管家捧著一塊指甲大小的藍色水晶走了過來,水晶上一股魔力在波動著,上面循環著中氣十足的中年男聲,內容嘛。
全是催人寫作業的。
莫楚辰想起了原主房間內的那些樹杈子,雖然長得原生態了一點,不過它們都是原主的作業沒錯了。
“早做完了。”
莫楚辰理直氣壯的回答“你把我房間里的樹杈子魔杖,收拾了,半個月后就上學去。”
“好的少爺。”
管家笑容不變,眼角卻微微的顫動了幾下。
原主的作業就像是一堆答案錯誤的作業。
在管家看來,三歲小孩做出來的魔杖都比少爺的作業強,把那樣糟糕的失敗品當做,作業,老師怕是會氣的當場發作吧
在管家眼里,那些東西就是答案全錯的學渣作業本。
盛夏的季節,深綠的樹木隨風搖擺,帶來一絲涼意,青石板的道路因為陽光而灼熱,即使最貧窮的人,也不得不穿上草鞋才敢踏上那鐵板一樣的地面。

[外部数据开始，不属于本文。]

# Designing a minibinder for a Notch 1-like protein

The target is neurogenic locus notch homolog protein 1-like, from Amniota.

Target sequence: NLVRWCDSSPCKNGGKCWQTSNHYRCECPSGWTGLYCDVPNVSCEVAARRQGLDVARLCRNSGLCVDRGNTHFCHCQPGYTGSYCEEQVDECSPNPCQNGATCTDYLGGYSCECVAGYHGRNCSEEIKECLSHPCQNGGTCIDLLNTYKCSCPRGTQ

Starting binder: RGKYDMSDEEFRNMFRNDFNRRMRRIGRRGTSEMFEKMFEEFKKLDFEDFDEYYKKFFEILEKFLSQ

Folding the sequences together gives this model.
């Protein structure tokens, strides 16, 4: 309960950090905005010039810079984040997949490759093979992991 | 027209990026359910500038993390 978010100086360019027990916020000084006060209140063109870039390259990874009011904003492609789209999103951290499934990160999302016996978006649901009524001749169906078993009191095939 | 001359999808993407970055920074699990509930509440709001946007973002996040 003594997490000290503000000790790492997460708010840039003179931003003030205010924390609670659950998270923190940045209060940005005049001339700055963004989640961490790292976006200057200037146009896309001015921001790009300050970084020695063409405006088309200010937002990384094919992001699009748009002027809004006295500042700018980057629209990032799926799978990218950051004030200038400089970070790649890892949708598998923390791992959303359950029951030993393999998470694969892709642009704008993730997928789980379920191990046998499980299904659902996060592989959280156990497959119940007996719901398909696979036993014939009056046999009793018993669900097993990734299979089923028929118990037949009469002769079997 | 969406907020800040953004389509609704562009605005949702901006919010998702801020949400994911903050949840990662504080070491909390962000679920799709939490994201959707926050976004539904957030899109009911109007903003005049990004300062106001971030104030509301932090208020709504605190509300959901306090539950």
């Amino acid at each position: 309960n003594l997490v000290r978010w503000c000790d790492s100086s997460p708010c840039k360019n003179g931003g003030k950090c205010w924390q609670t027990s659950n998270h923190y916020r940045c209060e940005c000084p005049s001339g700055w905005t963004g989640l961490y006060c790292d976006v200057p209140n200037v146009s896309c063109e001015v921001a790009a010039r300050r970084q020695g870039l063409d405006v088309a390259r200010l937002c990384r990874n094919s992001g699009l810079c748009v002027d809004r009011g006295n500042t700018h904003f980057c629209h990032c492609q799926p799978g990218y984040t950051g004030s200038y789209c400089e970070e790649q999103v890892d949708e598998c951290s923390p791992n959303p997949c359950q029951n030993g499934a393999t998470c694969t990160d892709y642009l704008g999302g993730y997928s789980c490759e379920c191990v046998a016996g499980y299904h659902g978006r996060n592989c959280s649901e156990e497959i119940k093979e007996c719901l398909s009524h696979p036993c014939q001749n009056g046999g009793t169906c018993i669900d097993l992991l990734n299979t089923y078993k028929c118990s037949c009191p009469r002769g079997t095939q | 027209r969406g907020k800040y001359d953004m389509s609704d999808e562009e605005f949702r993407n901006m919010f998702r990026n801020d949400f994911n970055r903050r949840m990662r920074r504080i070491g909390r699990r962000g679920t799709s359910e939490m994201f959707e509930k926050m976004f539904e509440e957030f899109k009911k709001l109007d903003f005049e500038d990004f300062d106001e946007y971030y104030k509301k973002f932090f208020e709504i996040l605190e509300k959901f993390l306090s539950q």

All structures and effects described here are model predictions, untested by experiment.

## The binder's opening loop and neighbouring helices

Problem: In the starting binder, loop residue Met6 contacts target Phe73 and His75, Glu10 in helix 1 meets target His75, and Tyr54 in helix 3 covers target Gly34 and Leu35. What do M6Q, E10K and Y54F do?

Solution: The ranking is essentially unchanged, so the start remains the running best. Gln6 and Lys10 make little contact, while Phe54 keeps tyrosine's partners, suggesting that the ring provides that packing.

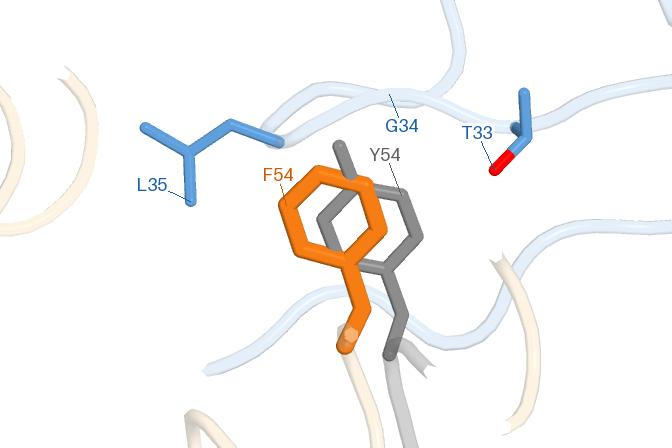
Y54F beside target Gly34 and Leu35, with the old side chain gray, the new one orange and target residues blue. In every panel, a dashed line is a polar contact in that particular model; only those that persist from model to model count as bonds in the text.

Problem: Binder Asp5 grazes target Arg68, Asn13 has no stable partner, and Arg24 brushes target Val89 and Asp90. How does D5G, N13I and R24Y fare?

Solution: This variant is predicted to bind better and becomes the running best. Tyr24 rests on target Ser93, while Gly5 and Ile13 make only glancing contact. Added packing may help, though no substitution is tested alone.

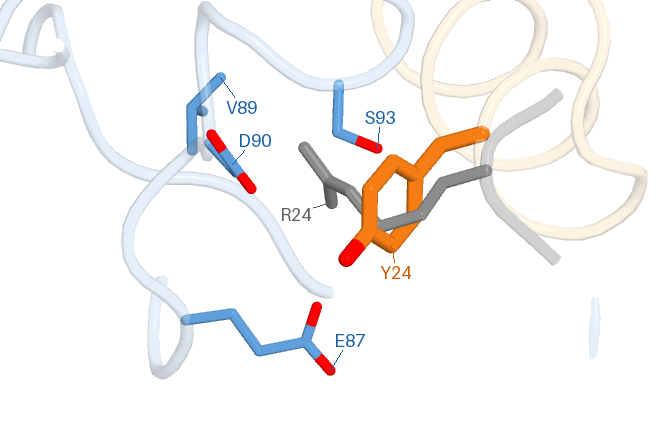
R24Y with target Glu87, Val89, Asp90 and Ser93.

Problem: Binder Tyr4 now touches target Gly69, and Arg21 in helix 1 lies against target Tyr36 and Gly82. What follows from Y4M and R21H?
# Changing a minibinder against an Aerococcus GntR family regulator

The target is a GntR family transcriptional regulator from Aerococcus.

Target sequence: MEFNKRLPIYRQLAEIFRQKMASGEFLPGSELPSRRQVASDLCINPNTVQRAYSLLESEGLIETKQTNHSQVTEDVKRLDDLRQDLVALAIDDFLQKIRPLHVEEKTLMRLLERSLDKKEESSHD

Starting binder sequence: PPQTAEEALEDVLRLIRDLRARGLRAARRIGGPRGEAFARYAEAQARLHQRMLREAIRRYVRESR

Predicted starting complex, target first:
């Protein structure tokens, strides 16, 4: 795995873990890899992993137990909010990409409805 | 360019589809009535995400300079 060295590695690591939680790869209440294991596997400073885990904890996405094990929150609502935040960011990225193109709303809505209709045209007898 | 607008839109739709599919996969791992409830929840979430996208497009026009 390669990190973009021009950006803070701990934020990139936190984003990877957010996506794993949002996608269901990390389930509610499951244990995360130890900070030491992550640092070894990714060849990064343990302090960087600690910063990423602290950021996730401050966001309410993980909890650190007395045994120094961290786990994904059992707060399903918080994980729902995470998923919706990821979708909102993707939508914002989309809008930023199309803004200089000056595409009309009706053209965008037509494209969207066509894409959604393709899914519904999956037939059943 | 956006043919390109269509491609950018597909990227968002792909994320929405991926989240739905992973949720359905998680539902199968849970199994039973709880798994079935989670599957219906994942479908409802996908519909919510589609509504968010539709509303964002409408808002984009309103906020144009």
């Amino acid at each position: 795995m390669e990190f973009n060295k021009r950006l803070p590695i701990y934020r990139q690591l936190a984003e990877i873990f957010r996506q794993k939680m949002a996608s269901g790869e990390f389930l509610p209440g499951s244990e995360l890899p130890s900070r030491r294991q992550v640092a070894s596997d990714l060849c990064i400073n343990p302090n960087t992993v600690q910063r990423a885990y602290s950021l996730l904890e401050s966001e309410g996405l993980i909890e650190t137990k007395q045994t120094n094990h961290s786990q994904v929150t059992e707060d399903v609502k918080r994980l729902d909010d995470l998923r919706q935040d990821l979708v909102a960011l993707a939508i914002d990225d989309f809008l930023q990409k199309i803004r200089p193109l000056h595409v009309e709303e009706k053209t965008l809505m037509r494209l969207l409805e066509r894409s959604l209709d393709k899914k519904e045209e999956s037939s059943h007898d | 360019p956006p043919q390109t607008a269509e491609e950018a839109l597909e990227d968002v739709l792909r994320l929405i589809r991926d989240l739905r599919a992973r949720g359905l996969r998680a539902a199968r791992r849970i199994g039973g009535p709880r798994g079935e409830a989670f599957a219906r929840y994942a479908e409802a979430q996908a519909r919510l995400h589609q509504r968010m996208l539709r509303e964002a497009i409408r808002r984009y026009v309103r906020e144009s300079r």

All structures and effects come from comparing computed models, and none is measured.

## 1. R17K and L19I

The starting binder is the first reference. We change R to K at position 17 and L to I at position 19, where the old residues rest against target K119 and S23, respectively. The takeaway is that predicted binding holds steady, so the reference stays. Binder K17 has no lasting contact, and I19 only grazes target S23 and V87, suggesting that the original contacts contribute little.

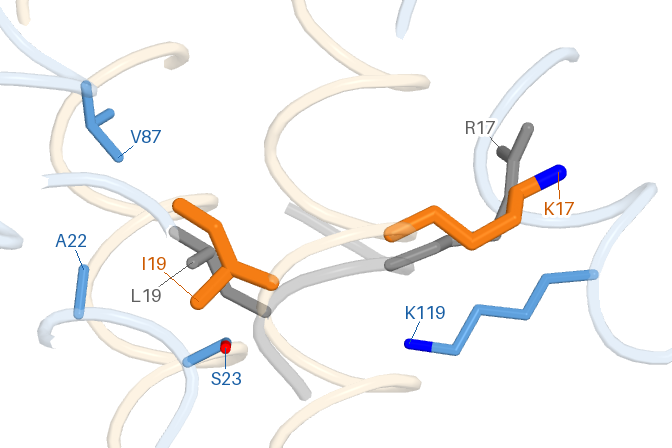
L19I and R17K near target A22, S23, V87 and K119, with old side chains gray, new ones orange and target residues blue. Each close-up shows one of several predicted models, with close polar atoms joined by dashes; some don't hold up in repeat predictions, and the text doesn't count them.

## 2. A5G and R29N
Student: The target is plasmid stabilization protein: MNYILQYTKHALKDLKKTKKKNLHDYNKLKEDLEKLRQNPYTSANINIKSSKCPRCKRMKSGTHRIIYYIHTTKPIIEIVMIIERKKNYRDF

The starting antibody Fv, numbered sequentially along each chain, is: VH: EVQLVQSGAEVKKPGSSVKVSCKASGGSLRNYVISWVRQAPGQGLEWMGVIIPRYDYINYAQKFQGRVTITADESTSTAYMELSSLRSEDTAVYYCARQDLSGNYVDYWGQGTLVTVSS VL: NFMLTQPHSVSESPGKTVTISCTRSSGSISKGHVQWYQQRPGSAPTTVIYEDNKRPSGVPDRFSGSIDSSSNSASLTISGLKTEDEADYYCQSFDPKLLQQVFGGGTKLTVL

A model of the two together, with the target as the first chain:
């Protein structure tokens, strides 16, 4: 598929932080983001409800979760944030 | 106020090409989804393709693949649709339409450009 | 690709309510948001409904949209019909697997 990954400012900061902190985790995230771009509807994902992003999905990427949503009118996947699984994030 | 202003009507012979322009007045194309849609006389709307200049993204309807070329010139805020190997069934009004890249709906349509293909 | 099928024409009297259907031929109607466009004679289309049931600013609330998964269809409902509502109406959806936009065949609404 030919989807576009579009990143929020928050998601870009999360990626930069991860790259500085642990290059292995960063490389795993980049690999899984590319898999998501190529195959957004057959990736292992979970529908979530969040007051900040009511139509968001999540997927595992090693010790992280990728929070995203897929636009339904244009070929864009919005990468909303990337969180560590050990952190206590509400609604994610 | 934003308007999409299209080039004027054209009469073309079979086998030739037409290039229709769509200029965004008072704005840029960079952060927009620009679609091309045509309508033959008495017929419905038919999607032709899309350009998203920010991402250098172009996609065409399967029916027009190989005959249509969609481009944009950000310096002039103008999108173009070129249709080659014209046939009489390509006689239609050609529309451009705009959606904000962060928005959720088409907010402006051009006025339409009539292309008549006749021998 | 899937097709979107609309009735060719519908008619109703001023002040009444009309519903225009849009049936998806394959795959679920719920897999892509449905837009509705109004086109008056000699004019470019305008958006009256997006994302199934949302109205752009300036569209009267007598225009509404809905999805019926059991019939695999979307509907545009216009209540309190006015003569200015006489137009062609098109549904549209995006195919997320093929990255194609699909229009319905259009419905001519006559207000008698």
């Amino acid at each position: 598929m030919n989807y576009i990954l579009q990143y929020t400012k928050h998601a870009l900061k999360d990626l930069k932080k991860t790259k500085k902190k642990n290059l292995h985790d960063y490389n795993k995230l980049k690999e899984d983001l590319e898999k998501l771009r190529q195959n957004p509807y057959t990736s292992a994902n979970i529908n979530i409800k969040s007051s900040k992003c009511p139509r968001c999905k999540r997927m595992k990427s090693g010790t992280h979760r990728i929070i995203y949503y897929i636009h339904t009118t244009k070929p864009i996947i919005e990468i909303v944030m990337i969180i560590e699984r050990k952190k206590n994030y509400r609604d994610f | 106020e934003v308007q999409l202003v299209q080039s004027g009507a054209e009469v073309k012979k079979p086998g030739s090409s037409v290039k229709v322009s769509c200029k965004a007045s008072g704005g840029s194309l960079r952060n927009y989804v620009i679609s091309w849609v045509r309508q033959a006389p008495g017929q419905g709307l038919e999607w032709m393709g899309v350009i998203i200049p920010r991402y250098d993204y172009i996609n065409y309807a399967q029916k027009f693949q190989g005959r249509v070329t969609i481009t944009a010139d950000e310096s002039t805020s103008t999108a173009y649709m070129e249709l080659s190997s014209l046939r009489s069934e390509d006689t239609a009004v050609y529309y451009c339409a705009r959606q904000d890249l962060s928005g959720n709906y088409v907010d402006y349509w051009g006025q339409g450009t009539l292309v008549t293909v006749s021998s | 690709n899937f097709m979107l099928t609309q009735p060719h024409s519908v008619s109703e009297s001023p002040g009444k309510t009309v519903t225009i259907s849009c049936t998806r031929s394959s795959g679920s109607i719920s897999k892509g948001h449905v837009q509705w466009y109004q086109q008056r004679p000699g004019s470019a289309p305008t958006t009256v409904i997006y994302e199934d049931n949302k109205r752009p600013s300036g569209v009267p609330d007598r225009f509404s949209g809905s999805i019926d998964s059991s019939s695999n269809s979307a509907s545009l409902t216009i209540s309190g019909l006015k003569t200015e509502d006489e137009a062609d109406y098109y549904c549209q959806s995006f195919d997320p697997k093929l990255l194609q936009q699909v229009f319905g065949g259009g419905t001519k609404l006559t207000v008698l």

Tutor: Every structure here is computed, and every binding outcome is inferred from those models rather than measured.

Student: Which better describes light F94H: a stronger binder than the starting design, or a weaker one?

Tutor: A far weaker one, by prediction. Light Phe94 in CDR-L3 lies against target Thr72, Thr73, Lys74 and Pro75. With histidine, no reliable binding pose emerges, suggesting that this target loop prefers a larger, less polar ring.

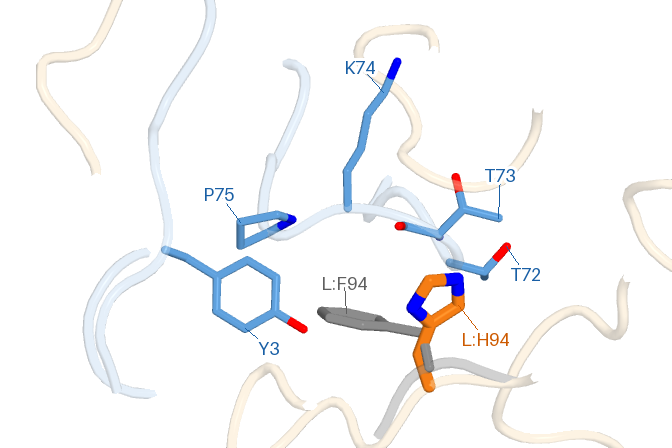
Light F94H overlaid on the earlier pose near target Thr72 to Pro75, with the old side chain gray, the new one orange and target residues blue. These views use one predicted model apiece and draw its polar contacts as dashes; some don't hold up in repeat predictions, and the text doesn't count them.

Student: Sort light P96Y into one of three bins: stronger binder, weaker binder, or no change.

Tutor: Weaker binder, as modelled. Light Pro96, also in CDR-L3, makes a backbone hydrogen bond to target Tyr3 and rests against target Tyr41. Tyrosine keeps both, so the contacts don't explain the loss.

棕色的馬車飛快地在z城的主道上奔馳,它駛過的聲音融合到熱鬧的街道吆喝聲中,行人一一的避讓,罵罵咧咧的朝著揚長而去的馬車比劃著鄙視的手勢。
穿著白色連衣裙的黑發少女輕盈地跳下了馬車,她避開了侍女的攙扶,來到了由幾個茅草棚子搭建起來的流浪者收容地。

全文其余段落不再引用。